Jews’ charitable activities, like other aspects of their lives, addressed a combination of local interests and traditional concerns. In 1850 representatives from both the Hebrew Benevolent Society (1784) and the Hebrew Orphan Asylum (1801) marched in the funeral parade of pro-slavery Democrat John C. Calhoun, demonstrating their commitment to Charleston’s white political establishment. At the same time, they regularly offered donations and other forms of support to far-away Jews in crisis, from New Orleans Yellow Fever victims to Russian refugees to traveling emissaries from Palestine.
Charleston Jews not only showed their neighbors that their religious commitments did not hinder good citizenship through charitable acts, but they also regularly found ways to tell them.

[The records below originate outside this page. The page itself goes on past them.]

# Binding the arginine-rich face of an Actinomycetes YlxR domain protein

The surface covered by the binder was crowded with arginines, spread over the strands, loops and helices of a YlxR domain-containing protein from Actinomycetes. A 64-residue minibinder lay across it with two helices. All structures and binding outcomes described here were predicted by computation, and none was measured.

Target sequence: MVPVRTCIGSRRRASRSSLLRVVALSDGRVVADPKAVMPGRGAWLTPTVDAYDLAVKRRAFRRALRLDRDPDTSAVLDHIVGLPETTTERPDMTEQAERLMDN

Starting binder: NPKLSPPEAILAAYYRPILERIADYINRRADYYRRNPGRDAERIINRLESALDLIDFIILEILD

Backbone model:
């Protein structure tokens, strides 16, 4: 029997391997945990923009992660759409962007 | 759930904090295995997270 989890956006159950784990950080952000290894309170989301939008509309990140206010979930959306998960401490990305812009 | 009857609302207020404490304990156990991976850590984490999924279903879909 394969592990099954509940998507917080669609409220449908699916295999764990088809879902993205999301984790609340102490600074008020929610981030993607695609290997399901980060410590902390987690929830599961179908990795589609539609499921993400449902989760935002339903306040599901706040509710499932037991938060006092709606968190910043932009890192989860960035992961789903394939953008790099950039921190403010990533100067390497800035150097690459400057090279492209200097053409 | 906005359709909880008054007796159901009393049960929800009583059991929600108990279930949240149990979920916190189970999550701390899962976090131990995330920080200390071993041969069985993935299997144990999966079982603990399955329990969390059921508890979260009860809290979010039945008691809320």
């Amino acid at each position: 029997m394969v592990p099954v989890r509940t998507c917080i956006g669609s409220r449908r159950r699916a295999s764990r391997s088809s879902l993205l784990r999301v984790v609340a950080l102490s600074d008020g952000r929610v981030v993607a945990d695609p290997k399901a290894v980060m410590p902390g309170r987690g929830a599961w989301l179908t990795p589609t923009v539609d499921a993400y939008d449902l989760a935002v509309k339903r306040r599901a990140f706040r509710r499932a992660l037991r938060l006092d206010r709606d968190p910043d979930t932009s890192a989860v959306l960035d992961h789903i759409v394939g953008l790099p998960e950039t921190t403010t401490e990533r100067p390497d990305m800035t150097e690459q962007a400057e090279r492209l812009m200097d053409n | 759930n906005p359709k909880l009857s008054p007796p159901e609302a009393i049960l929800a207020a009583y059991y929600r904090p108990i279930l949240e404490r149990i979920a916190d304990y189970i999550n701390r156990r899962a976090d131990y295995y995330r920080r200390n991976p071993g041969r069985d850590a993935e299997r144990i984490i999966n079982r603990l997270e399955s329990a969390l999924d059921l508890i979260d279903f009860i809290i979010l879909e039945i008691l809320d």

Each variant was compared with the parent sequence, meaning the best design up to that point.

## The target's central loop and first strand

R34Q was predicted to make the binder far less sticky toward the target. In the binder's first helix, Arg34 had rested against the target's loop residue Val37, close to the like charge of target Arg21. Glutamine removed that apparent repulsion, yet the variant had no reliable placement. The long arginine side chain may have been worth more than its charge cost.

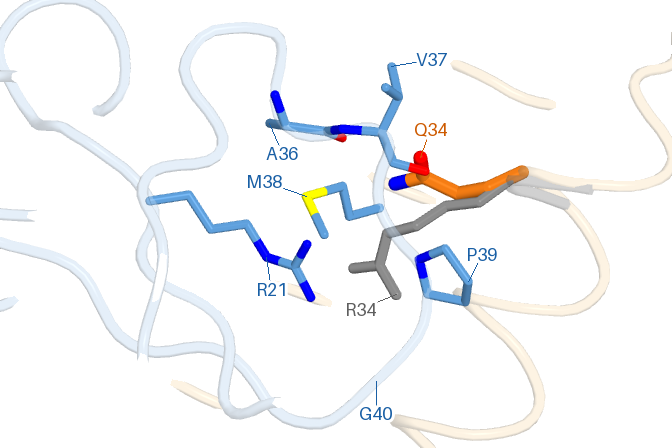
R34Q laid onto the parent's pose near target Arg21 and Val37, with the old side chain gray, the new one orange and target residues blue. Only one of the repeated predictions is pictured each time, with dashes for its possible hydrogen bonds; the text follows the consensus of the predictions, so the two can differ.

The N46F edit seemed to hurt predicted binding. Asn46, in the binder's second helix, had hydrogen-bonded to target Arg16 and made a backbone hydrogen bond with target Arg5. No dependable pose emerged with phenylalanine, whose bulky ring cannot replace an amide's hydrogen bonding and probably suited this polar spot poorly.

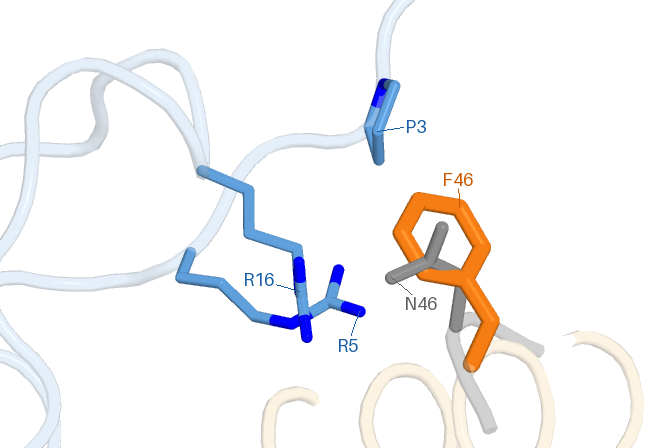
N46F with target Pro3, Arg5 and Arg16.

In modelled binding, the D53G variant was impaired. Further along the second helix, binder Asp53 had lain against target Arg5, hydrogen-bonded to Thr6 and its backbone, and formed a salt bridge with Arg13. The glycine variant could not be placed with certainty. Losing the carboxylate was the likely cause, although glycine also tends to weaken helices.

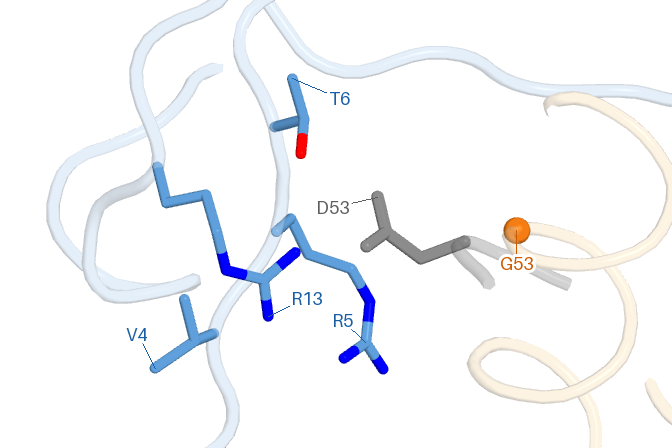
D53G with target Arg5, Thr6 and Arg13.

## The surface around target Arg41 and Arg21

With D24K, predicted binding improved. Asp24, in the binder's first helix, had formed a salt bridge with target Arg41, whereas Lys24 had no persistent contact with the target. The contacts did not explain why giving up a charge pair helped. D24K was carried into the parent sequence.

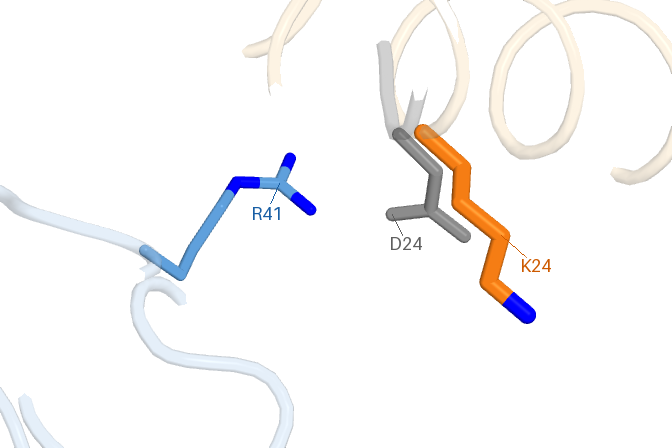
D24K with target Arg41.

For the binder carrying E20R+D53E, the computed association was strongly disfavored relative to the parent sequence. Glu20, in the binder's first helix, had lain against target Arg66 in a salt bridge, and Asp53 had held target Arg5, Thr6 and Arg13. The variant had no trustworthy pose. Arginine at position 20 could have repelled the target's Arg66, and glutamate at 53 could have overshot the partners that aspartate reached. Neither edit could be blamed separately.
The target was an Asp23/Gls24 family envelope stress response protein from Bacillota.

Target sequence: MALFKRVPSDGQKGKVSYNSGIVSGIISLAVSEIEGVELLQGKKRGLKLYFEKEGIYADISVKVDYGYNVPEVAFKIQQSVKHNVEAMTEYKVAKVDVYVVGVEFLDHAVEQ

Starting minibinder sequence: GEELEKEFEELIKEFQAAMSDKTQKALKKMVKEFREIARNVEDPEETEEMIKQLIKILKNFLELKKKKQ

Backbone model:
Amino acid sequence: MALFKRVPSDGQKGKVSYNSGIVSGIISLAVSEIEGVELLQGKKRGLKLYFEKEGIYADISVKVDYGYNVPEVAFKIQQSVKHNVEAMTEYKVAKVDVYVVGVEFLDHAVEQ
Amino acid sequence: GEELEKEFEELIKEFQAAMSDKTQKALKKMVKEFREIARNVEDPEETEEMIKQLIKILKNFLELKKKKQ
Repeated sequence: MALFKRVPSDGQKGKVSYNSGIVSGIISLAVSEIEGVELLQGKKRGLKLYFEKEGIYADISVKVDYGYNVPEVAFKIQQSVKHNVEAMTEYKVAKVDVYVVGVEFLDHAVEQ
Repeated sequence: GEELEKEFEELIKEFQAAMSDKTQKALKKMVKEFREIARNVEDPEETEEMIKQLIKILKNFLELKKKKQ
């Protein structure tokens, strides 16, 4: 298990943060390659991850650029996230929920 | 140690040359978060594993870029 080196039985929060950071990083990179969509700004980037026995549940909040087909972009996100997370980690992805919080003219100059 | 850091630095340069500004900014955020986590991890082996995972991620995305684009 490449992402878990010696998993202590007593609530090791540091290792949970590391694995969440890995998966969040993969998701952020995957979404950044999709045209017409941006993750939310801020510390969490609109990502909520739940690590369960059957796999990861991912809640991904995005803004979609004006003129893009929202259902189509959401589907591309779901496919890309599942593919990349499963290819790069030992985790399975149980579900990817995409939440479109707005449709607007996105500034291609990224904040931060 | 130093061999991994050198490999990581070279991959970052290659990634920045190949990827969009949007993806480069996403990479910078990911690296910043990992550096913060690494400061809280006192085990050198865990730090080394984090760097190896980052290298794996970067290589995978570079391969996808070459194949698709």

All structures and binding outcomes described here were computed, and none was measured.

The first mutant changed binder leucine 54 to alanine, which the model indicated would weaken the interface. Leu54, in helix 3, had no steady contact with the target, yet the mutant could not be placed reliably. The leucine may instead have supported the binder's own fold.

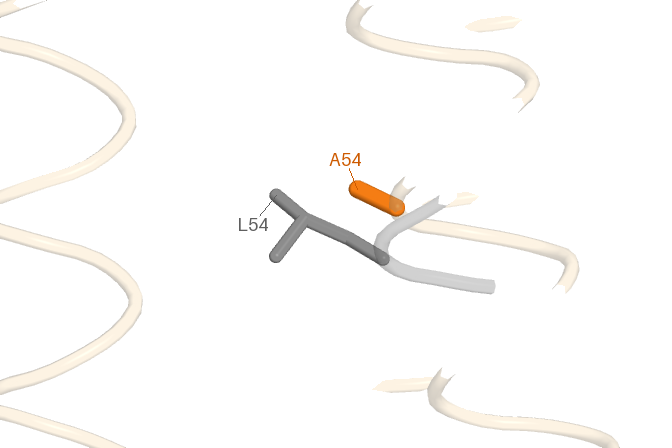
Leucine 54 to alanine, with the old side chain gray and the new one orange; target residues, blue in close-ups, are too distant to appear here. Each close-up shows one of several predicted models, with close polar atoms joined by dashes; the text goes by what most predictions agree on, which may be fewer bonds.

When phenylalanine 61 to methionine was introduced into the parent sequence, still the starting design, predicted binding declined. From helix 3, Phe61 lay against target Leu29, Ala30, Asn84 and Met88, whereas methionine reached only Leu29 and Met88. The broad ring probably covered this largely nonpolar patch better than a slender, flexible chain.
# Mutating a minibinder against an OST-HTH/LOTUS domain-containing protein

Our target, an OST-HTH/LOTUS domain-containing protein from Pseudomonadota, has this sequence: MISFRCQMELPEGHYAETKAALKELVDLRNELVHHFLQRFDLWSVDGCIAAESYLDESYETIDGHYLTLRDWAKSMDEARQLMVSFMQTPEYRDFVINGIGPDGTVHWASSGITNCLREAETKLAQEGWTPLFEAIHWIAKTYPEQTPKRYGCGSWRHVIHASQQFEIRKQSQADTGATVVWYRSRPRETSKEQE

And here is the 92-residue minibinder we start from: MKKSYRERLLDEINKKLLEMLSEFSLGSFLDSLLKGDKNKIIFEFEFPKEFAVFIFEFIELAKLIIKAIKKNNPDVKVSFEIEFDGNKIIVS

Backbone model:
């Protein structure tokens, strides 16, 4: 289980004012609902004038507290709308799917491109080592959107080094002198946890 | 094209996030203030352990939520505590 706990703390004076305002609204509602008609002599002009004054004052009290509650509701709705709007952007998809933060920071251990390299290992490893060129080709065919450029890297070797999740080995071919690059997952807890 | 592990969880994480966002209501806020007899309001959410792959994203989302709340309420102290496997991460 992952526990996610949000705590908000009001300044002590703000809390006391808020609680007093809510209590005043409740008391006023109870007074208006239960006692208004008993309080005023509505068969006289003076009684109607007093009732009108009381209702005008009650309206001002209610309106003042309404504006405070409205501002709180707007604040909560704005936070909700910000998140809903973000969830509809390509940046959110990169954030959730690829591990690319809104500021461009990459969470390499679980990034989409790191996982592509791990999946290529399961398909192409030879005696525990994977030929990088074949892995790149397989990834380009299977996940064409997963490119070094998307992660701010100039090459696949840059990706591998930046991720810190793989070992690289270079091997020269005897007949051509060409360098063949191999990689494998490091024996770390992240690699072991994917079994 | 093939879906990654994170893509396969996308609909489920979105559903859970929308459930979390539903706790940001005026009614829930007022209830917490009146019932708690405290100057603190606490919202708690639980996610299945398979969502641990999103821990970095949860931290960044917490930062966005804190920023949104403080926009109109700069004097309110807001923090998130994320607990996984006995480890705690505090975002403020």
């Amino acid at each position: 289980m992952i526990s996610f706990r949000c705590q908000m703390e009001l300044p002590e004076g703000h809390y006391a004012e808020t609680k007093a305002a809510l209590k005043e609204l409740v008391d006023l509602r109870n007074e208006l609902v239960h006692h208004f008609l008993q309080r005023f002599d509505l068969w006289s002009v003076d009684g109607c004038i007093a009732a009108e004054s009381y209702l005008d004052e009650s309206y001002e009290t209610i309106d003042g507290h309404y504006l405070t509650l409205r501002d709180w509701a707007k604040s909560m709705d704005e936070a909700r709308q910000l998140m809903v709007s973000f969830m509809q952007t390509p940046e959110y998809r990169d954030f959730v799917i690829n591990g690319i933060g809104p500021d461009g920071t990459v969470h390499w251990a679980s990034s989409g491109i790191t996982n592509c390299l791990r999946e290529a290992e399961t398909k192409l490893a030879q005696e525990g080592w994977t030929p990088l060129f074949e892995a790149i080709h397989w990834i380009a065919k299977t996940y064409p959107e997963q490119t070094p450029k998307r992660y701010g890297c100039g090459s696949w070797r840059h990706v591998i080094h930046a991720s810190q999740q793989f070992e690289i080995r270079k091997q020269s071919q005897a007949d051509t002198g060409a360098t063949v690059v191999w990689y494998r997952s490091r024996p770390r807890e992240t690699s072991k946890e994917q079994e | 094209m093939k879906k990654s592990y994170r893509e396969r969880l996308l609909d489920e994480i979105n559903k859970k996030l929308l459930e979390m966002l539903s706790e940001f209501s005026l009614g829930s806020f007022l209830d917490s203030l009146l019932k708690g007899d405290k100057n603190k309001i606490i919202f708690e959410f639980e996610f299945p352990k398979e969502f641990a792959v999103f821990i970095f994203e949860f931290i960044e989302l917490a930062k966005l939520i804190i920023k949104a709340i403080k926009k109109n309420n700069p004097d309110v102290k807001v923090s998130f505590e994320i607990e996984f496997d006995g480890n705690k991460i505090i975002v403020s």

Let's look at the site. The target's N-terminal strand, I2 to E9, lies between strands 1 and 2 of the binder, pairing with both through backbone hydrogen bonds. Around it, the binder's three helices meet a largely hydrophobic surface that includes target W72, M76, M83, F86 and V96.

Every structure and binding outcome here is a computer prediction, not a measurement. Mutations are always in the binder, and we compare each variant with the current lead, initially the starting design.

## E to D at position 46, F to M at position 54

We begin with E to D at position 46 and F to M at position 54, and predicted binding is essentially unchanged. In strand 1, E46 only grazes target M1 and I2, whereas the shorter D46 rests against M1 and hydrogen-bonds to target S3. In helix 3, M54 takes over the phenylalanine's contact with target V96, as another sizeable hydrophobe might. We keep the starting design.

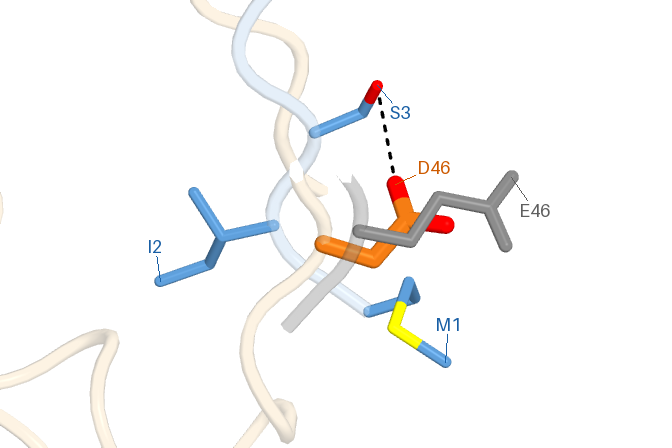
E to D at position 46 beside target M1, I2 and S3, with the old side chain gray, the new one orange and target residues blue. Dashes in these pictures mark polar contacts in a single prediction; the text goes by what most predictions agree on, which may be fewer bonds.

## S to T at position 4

Phoebe Pember, who served as a Confederate hospital superintendent during the Civil War, even argued in her memoir that Judaism had been a better religion for a Confederate than Christianity because it “did not enjoin forgiveness on its enemies, that enjoyed the blessed privilege of praying for an eye for an eye.” Much later, in 1905, German-born Rabbi Barnett Elzas wrote that “South Carolina [can] boast of no more loyal and devoted sons and daughters than were her Jewish citizens in the hour of her need.” This claim appeared in his The Jews of South Carolina, from the Earliest times to the Present Day (1905), one of two books on Charleston Jewish history that he authored. World War I would provide another opportunity to highlight Charleston Jews’ contributions to public well-being. In its aftermath, local Jewish groups worked to erect a monument memorializing Lieutenant Samuel D. Turtletaub, who had been killed in action in France. Jews’ historical narratives and commemorative sites alike worked to designate Charleston Jewish citizenship as something not only normal, but meaningful and even sacred.
At the consecration of KKBE’s new synagogue in 1841, Gustavus Poznanski had insisted: “This synagogue is our temple, this city our Jerusalem, this happy land.” In allowing Charleston to serve as a symbolic Jerusalem, Poznanski was reconfiguring centuries of Jewish messianism focused on the land of Israel. The Reform Judaism that KKBE came to embrace argued that the “mission of Israel” was for Jews to live around the world as exemplars of ethical monotheism, rather than as a concentrated group. The 1885 Pittsburgh Platform, the landmark rabbinic statement of Reform Jewish principles, insisted, “We consider ourselves no longer a nation, but a religious community, and therefore expect [no] return to Palestine.” Many Reform Jews agreed with Poznanski that their primary commitments lay in Charleston, not in Jerusalem. However, most Eastern European Jewish immigrants embraced Zionism, which argued that a Jewish nation-state in Palestine was a necessary balm for contemporary antisemitism. In Charleston, Eastern European Jews worked to raise funds and awareness for Zionist organizations, even if they never planned to leave Charleston themselves. While pro-Zionist Jews in Charleston were generally Eastern Europeans, some Jews from KKBE also supported Zionist efforts. From 1915 onward, the city’s Zionists included amongst their number the rabbi of KKBE, the Polish-born Jacob Raisin.
Charleston Jews were simultaneously insiders and outsiders, individuals and a collective, locals and cosmopolitans. These tensions meant that Judaism spilled out of the synagogue and the home and into the public sphere. There Jews worked to resolve these contradictions, insisting to their neighbors—through their actions and their words—that they could be good white Charlestonians without ceasing to be good Jews.